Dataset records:
----------

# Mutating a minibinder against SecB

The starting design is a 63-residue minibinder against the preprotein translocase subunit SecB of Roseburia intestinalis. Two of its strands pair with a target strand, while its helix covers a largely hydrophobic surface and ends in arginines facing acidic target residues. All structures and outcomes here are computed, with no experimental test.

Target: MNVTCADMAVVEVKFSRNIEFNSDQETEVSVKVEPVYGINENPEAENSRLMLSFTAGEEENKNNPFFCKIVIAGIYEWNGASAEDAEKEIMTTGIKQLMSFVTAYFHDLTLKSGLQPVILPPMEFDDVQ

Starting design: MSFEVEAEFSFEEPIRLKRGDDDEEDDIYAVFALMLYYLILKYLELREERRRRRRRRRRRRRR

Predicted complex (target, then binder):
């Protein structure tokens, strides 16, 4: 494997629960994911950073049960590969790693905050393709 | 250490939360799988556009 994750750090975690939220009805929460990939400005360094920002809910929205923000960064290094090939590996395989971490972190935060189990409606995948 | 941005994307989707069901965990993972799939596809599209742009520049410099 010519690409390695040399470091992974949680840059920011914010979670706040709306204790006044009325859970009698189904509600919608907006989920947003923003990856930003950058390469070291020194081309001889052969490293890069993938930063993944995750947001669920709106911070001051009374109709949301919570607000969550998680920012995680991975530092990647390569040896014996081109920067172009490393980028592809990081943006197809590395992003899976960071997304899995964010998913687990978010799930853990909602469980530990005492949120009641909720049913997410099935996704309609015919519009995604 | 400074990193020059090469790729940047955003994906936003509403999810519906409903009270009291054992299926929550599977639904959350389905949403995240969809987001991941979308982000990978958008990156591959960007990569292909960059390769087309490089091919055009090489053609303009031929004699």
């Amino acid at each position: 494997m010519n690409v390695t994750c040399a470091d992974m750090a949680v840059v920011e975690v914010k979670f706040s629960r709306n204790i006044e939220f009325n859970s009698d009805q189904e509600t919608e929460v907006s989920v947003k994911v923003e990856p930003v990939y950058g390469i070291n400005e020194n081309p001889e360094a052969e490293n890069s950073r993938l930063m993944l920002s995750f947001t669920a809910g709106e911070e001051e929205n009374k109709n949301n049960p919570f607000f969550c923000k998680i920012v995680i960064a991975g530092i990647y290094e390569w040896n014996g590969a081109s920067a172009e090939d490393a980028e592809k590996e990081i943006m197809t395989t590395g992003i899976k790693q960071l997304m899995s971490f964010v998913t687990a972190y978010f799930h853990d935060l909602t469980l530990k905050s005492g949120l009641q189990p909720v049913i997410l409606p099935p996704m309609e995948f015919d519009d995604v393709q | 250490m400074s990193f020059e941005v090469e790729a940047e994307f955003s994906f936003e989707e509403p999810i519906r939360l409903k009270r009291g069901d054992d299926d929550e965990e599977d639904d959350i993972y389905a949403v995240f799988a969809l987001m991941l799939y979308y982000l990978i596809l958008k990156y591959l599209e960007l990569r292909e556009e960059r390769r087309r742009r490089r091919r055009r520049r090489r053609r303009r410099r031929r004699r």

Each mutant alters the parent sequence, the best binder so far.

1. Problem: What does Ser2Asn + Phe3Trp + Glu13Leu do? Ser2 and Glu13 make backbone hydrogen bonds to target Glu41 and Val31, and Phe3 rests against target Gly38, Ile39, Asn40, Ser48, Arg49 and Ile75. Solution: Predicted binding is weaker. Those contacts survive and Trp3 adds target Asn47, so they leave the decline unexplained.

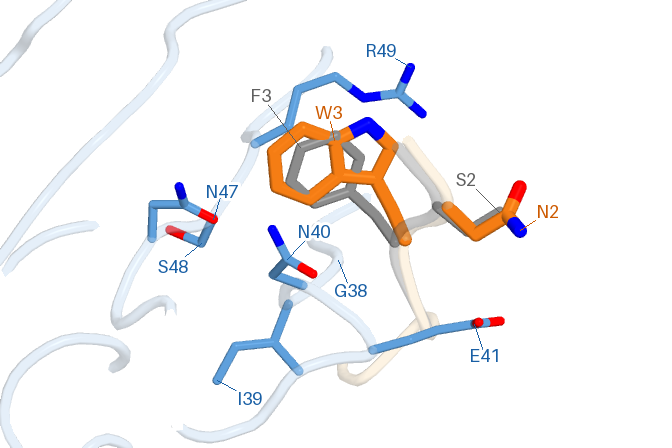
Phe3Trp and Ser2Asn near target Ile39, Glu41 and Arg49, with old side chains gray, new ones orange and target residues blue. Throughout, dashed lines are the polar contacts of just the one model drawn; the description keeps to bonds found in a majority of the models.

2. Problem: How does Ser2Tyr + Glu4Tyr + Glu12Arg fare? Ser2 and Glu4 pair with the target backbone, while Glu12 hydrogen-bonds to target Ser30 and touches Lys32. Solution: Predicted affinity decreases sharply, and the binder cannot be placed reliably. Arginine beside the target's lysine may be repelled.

----------

# Work order
Starting from the line that contains "Phe3Trp and Ser2Asn", give again every line to the last line of the data, exactly. Include nothing else.

# Exercise answer
Phe3Trp and Ser2Asn near target Ile39, Glu41 and Arg49, with old side chains gray, new ones orange and target residues blue. Throughout, dashed lines are the polar contacts of just the one model drawn; the description keeps to bonds found in a majority of the models.

2. Problem: How does Ser2Tyr + Glu4Tyr + Glu12Arg fare? Ser2 and Glu4 pair with the target backbone, while Glu12 hydrogen-bonds to target Ser30 and touches Lys32. Solution: Predicted affinity decreases sharply, and the binder cannot be placed reliably. Arginine beside the target's lysine may be repelled.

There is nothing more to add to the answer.